NBA-Il futuro degli Hornets è ancora a New Orleans?




Potrebbe rivelarsi una novità assoluta nella storia della Lega cestistica a stelle e strisce ovvero Chris Paul ed i New Orleans Hornets potrebbero ritrovarsi a giocare, per un periodo di tempo, per una proprietà che sarebbe, appunto, la stessa Nba. Insomma una situazione già accaduta negli Stati Uniti, ma in un altro sport professionistico: il Baseball. In quell’occasione fu la MLB a prendersi cura, prima del trasferimento a Washington, dei Montreal Expos. Allo stato attuale tutto è ancora sotto la voce ‘rumours’, ma tra gli addetti ai lavori c’è la convinzione che i rapporti siano avviati e che nei prossimi giorni si potrebbe avere la conferma da parte della Lega. L’intenzione è quella di traghettare la società verso un nuovo proprietario. Un’azione diretta, quindi, a far sì che il basket da New Orleans non scompaia dopo quello che si è fatto per favorire questa città dopo l’uragano.

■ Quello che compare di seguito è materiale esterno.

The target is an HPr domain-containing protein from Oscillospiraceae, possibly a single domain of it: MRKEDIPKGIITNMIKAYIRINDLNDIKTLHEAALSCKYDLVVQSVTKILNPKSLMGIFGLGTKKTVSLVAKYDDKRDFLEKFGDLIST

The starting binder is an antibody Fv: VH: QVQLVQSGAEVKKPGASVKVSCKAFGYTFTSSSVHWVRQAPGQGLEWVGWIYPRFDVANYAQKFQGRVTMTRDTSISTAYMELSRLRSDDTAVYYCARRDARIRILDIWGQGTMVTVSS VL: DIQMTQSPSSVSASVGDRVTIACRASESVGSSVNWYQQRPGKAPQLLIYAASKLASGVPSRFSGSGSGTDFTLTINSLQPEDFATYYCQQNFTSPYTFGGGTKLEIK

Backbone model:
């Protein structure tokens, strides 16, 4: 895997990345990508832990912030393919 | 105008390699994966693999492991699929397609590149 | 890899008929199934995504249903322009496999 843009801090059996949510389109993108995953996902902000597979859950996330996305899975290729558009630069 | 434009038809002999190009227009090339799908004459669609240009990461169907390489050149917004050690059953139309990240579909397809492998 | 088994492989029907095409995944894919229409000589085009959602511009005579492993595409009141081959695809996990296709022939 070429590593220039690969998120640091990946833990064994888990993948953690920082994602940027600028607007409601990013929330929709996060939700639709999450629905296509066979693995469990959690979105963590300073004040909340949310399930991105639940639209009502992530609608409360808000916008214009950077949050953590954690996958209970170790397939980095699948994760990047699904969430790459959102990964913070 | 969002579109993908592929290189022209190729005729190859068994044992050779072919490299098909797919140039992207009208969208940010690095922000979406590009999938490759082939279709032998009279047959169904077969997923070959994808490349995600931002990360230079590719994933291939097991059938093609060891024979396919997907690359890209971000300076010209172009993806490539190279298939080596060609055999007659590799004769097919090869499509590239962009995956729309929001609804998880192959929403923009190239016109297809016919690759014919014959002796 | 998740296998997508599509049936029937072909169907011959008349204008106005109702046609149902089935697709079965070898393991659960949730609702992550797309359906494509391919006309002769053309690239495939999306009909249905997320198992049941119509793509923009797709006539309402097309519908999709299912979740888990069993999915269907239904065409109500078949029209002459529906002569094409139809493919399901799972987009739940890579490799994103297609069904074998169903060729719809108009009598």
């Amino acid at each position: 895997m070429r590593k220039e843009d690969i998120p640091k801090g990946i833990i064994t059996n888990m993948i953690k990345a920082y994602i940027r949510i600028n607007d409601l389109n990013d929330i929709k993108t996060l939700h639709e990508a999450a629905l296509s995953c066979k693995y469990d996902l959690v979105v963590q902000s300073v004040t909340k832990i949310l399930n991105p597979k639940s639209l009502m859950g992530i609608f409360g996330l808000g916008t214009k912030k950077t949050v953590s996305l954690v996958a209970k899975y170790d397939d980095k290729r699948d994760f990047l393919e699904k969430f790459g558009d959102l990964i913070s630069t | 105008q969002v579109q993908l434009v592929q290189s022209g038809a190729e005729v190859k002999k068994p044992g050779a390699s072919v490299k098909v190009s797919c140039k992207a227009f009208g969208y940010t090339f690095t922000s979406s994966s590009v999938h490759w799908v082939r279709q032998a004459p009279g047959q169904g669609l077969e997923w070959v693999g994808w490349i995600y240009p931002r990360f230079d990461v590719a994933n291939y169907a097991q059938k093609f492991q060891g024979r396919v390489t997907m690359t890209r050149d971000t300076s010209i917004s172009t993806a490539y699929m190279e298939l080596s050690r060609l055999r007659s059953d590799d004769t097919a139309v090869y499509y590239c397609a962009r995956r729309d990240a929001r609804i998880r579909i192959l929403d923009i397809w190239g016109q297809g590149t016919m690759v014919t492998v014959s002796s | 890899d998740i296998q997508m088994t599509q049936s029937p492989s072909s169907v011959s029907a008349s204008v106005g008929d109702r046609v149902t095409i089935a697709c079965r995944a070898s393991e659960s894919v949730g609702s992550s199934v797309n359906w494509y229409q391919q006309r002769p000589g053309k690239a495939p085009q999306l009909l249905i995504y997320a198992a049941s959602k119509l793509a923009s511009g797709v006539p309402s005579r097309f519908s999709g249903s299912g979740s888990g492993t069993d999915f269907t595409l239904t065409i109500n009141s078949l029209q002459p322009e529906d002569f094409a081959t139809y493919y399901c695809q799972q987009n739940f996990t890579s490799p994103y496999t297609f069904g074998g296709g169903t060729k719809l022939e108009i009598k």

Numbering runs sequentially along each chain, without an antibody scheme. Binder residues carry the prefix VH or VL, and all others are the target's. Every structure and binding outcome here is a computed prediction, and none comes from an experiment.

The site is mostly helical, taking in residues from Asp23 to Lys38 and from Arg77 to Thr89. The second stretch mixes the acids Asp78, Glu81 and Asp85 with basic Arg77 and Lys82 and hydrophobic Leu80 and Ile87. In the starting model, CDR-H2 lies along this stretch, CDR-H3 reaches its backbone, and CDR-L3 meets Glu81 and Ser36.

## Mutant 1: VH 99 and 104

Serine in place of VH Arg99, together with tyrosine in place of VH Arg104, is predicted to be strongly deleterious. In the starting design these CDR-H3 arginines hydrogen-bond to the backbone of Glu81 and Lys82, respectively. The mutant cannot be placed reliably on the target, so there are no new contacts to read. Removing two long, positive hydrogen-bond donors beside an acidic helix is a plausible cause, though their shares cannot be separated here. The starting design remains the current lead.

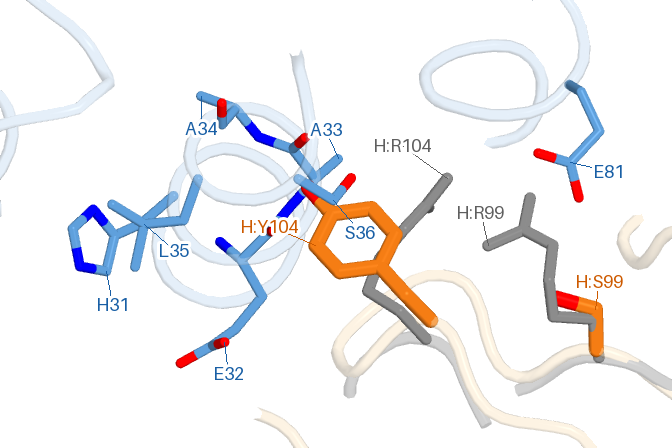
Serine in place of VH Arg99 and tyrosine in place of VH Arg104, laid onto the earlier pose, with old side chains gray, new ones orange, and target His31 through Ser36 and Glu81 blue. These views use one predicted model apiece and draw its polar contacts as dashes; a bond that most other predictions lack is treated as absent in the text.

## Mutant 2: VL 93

GLI INCONVENIENTI – Quello più pericoloso potrebbe essere legato al fatto che la Nba si ritroverebbe tra le mani la proprietà di una franchigia che nessuno vuole visto lo scarso rendimento in termini di pubblico che gli Hornets stanno avendo nonostante l’ottimo avvio di stagione. La media fino a questo momento dice poco più di 13mila spettatori, col massimo nella notte della visita dei Knicks con 14.020. Dati e numeri che non giocano a favore della città della Louisiana al punto che tra i vari rumours legati c'è anche quello di uno spostamento della franchigia altrove. Si parla di Seattle (che perse quelli che sono gli attuali Oklahoma City Thunder), Anaheim e Kansas City (che in questo modo unirebbe College e franchigia pro'). A giocare a favore di queste ultime voci, poi, ci sono le possibilità da parte degli Hornets di sciogliere il proprio legame di locazione con la città entro gli inizi di marzo causa la bassa affluenza. Il limite è fissato attorno a 14.213 spettatori di media in un determinato numero di partite casalinghe tra il mese di dicembre e quello di gennaio. Una situazione non facile, ma dall’alto degli Hornets e da Weber, arriva la prima rassicurazione: «In questi anni abbiamo visto come in questa città si lavori bene, gli Hornets non hanno alcuna intenzione di trasferirsi».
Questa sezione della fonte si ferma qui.